*Work task:*
From the records below, transcribe only the lines running from the one with "Interviewer: What about N37D?" through the one with "Interviewer: And L49A?". Keep both of those end lines.

*Supplied material:*
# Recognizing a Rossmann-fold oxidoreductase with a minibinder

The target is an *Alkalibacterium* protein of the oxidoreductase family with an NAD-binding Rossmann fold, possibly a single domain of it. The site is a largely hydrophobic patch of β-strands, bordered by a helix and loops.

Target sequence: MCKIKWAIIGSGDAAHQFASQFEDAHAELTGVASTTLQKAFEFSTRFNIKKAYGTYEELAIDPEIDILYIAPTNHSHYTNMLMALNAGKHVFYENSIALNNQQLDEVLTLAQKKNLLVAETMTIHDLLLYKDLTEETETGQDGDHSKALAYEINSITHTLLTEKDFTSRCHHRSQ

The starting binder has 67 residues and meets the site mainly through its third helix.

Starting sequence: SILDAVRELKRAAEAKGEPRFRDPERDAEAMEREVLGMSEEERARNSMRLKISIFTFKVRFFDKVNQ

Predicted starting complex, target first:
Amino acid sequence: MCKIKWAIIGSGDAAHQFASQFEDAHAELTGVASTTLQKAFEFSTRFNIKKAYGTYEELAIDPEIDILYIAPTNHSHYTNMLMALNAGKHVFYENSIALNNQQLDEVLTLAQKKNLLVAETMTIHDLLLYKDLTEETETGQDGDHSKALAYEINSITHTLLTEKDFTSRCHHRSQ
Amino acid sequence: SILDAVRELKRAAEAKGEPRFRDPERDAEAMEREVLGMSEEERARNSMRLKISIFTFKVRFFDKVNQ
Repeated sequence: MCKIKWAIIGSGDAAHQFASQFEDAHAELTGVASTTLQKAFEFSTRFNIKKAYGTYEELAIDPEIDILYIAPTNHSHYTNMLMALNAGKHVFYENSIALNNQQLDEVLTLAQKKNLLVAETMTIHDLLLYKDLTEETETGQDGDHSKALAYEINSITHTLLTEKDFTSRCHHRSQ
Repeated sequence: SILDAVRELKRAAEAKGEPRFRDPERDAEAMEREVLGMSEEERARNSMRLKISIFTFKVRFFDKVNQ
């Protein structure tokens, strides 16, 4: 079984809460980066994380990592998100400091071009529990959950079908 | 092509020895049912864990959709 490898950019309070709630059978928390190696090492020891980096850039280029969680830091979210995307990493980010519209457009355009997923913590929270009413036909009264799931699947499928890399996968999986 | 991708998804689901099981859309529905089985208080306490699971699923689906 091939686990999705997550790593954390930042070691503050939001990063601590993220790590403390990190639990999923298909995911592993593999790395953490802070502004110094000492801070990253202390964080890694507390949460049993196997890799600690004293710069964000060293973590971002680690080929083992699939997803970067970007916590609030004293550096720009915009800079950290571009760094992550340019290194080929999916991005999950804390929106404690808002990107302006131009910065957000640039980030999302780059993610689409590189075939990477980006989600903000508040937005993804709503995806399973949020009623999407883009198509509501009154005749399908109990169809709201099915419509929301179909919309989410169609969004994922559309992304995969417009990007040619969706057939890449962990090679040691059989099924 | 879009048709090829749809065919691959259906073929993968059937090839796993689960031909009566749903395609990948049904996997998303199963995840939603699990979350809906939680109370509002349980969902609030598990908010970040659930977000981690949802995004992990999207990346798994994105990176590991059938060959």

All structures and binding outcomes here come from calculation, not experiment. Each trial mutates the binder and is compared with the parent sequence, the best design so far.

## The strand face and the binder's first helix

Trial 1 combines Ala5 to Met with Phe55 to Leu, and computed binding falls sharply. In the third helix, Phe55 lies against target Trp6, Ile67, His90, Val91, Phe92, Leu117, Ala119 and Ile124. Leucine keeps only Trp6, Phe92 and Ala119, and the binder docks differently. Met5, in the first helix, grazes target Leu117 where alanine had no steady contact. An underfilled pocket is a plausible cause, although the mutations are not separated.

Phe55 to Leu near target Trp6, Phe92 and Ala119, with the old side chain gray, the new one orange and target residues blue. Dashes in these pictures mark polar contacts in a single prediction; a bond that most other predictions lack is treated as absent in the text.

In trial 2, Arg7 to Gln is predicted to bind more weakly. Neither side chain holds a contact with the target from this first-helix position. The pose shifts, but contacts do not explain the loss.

--

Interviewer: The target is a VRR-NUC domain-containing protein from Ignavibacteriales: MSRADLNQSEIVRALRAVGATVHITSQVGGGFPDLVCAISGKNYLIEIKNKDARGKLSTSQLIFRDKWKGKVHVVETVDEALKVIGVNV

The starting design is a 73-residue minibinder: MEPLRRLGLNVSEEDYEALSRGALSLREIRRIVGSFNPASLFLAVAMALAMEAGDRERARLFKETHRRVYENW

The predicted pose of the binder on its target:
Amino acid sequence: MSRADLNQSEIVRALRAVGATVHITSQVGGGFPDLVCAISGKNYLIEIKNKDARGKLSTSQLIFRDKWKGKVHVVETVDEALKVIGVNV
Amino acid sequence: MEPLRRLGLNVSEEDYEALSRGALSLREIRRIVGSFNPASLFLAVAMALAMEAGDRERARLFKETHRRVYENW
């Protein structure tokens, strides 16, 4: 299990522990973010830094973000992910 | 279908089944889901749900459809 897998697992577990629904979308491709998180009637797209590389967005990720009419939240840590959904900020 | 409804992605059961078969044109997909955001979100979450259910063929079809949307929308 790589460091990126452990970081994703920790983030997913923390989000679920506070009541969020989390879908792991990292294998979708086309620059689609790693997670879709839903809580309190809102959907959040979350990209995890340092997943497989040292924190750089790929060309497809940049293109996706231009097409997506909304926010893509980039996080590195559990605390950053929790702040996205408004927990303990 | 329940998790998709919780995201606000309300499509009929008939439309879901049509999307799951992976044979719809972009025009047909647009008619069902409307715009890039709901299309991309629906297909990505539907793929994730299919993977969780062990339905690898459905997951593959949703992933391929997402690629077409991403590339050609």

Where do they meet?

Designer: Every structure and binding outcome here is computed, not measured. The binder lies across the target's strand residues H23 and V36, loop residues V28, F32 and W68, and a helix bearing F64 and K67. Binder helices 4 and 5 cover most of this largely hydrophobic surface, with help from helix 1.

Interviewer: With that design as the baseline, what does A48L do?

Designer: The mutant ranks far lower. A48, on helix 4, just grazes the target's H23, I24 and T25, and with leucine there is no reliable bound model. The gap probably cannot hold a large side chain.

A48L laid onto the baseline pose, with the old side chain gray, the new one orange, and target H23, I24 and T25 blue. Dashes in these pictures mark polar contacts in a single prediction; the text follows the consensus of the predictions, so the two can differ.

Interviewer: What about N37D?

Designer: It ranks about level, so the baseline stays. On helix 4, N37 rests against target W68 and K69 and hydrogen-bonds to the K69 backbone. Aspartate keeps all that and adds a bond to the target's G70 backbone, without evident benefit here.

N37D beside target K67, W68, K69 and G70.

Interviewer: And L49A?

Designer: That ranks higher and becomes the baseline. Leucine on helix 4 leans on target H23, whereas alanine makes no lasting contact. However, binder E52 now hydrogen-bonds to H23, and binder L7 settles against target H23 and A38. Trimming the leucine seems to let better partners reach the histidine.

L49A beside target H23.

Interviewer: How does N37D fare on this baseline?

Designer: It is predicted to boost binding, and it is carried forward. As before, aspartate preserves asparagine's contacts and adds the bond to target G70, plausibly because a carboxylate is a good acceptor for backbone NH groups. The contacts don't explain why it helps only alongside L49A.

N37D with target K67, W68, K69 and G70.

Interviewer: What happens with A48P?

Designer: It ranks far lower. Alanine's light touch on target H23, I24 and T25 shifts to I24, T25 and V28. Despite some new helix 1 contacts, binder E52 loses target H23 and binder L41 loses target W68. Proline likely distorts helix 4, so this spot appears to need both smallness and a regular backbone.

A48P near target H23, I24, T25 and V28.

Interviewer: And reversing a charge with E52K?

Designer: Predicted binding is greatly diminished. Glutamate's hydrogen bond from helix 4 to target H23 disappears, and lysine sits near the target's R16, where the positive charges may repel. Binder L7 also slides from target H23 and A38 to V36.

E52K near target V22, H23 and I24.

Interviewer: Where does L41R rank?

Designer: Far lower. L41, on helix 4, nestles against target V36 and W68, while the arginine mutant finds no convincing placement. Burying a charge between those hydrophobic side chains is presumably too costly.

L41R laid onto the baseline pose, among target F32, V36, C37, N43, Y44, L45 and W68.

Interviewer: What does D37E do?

* * *

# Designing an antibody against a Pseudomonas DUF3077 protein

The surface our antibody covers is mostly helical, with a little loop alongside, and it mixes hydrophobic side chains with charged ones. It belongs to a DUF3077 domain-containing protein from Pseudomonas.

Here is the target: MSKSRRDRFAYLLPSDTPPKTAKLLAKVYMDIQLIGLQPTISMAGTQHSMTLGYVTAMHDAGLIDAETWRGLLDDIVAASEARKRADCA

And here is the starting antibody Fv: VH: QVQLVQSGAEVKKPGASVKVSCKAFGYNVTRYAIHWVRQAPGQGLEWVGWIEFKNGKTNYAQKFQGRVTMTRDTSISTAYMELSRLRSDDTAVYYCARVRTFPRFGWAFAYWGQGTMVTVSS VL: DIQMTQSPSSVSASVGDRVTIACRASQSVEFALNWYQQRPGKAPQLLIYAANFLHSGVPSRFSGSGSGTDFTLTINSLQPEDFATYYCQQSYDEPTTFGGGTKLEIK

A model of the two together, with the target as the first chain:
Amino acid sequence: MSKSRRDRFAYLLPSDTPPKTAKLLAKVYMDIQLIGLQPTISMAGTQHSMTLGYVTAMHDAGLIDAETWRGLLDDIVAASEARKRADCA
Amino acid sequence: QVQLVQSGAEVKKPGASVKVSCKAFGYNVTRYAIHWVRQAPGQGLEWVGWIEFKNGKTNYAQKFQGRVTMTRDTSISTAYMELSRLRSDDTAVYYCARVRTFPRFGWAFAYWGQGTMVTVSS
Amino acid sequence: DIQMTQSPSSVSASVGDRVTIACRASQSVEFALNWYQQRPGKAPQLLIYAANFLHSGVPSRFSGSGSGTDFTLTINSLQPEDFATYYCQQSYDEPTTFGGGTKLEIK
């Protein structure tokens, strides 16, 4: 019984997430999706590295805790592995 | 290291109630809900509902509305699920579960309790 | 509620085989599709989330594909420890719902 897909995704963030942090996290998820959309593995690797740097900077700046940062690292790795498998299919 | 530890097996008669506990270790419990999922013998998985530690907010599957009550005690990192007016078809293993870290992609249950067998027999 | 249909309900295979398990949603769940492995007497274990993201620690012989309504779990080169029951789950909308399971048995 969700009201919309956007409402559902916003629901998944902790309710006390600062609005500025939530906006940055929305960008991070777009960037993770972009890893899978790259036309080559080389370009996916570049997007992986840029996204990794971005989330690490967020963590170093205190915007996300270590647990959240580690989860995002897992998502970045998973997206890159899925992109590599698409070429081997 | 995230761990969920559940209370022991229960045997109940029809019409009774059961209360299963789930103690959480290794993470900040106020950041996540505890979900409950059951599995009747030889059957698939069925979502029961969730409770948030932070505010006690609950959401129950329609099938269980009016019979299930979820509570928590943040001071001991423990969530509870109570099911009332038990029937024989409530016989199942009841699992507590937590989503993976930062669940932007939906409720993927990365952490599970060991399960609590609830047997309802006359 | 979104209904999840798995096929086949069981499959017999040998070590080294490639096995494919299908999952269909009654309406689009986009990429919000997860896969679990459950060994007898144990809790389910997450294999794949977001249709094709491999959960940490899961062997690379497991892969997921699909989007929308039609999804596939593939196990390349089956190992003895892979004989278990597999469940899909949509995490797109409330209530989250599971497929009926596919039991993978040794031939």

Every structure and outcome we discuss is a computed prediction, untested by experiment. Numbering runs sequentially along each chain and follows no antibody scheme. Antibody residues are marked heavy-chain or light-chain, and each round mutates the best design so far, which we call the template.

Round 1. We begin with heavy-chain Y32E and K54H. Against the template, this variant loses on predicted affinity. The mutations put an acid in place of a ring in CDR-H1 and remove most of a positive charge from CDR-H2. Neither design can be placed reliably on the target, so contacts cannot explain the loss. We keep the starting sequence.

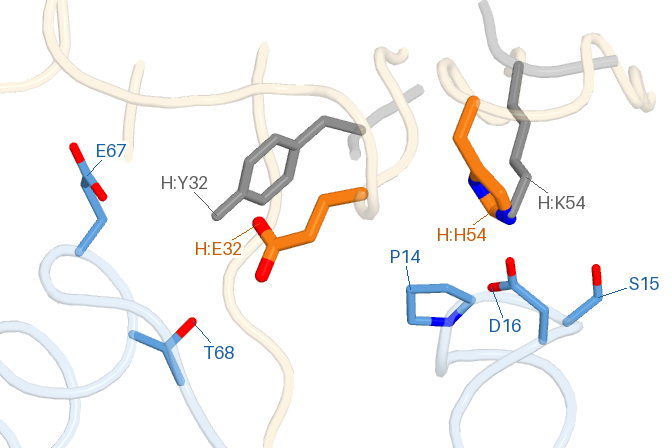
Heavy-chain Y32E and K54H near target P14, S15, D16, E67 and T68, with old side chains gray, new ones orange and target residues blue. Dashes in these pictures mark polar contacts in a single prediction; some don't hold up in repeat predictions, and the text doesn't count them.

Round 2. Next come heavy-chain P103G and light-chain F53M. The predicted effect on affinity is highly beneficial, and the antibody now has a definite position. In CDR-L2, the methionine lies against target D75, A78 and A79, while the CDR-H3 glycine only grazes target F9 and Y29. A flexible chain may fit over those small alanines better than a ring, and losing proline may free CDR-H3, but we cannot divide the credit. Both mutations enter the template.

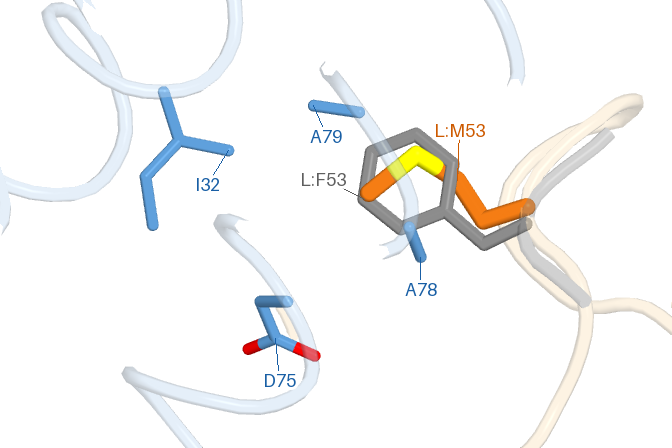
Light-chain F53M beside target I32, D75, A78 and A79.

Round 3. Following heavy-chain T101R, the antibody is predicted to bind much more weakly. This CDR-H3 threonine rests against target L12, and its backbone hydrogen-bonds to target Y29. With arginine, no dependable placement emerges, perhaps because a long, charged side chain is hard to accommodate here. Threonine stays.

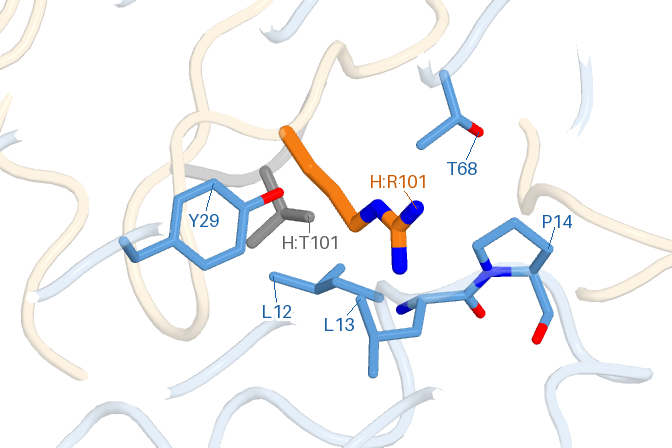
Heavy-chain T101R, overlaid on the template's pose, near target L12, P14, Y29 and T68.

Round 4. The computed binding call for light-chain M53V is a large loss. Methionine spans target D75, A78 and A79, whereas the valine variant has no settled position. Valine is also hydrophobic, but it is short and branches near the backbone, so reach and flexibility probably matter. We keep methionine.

*Your response:*
Interviewer: What about N37D?

Designer: It ranks about level, so the baseline stays. On helix 4, N37 rests against target W68 and K69 and hydrogen-bonds to the K69 backbone. Aspartate keeps all that and adds a bond to the target's G70 backbone, without evident benefit here.

N37D beside target K67, W68, K69 and G70.

Interviewer: And L49A?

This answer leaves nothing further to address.